思璐的眼神里,除了劫后余生的感激,更多的是一种被点燃的、刻骨的恨意。
她咬着后槽牙,每一个字都像是从喉咙里挤出来的。
“我知道是谁害的我!”
“是华星娱乐的副总,张扬!还有……现在顶替了我那个仙侠剧女主角色的女演员,林菲菲!”
柳箐月听着这两个名字,没什么表情,只是把手机拿出来,在备忘录里记下。
“行了,知道了。”
她站起身,拍了拍裤子上的灰。
“你就在这儿好好养着,别出门,别联系任何人。等脸上的红印彻底消了再说。”
交代完,她头也不回地离开了病房,留下思璐一个人,对着自己光滑的手背,眼神在狂喜和仇恨之间反复切换。
……
第二天,柳箐月一觉睡到自然醒。
阳光透过别墅二楼的落地窗洒进来,暖洋洋的。
她伸了个懒腰,骨头发出一连串舒服的脆响。
先是下楼,走到地下室的通道口。
那扇连接着原始世界的光门,依旧静静地悬浮在半空中,散发着稳定而柔和的光晕,一切正常。
安全感+1。
回到厨房,她从那台快要被塞满的超大冰箱里,拿出了一块从原始世界带回来的、不知名野兽的里脊肉,又从保鲜层取了几个水灵灵的番茄。

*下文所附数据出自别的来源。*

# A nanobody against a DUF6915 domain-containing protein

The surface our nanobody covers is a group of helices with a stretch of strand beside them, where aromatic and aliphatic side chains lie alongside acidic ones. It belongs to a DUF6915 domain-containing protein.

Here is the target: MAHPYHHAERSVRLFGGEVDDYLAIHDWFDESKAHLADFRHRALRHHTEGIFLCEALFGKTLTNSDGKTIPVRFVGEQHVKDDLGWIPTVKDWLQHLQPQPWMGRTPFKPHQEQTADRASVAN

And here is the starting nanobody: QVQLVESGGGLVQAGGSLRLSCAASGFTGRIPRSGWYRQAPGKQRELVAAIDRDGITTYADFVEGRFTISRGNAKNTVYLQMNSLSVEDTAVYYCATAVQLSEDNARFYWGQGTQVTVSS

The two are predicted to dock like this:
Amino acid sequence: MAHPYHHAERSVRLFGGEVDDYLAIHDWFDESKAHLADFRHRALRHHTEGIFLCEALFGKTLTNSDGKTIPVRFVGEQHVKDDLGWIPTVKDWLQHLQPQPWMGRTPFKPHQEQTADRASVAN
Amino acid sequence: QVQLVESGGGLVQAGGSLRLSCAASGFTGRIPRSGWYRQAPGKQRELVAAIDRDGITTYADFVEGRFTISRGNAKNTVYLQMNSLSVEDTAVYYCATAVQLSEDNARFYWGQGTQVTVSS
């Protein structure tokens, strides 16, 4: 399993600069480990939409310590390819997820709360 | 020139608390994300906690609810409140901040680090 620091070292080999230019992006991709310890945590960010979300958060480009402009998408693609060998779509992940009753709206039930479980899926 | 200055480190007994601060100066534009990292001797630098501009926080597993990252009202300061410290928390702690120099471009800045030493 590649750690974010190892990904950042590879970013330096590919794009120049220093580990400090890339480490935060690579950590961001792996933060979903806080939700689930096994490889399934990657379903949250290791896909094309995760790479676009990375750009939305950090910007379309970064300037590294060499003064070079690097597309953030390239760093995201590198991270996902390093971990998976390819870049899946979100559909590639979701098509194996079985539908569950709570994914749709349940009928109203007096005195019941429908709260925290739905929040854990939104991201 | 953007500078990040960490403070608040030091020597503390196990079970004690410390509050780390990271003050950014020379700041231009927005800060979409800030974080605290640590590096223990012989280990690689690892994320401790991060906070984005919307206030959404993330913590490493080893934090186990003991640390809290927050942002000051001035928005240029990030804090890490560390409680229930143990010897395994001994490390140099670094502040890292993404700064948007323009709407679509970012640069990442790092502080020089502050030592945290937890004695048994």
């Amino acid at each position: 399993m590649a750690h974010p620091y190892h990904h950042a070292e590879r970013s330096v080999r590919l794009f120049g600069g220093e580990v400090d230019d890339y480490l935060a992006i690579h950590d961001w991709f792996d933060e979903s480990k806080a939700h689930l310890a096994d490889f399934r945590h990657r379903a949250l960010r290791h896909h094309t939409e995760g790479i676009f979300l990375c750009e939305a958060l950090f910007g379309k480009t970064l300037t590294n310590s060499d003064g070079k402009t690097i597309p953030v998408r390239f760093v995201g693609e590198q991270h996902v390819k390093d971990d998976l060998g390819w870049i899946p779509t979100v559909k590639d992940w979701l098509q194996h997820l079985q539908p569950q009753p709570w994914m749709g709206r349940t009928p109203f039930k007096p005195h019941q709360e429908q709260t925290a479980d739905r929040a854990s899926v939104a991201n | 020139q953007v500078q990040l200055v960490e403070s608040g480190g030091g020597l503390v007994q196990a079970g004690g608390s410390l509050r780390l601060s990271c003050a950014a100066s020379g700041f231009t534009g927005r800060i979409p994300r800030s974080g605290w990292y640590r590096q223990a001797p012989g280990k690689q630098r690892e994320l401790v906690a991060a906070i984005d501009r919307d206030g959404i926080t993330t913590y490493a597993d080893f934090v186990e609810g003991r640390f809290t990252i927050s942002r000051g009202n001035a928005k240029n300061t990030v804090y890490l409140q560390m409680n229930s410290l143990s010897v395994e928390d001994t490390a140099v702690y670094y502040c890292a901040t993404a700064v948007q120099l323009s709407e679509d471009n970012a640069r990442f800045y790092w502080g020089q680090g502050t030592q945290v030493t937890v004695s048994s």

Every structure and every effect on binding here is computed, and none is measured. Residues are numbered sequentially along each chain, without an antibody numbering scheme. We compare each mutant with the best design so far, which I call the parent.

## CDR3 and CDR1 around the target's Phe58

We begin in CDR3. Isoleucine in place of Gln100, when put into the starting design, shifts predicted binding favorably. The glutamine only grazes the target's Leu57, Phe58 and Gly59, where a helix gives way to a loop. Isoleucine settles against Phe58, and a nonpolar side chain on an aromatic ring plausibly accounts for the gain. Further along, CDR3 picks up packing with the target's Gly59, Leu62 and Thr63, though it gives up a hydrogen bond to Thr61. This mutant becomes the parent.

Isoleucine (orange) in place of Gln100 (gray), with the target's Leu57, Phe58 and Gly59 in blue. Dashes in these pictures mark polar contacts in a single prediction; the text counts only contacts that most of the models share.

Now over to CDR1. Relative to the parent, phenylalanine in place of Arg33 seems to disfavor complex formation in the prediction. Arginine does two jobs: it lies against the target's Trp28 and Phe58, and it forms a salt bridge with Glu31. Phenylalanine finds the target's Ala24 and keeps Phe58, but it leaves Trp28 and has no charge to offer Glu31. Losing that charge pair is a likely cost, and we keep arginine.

兽肉用黑胡椒和海盐简单腌制,在平底锅里煎得滋滋作响,肉香四溢。
配上一杯热牛奶,一盘番茄沙拉。
简单,却又是在996时期想都不敢想的奢侈。
她慢条斯理地吃着早餐,顺便点开了手机银行APP。
看着账户余额里那串长长的数字,特别是昨天刚进账的那笔五十万,柳箐月满足地叹了口气。
花呗还完了,信用卡还完了,还有大几十万的存款。
这感觉,比什么都踏实。
吃完早餐,收拾好碗筷,她才慢悠悠地给关了一晚上的手机开了机。
嗡嗡嗡——
手机刚连上信号,瞬间跟疯了似的震动起来。
屏幕上,一瞬间弹出了几十条未接来电和短信的通知。
她划开看了一眼,一大半都是同一个号码,备注是“红姐”。
剩下的是几个不认识的京城本地号码。
柳箐月挑了挑眉,心里门儿清。
【哟,这是等急了啊。】
她没急着回,反而气定神闲地点开了一个购物APP,开始慢悠悠地比价最新款的空气炸锅。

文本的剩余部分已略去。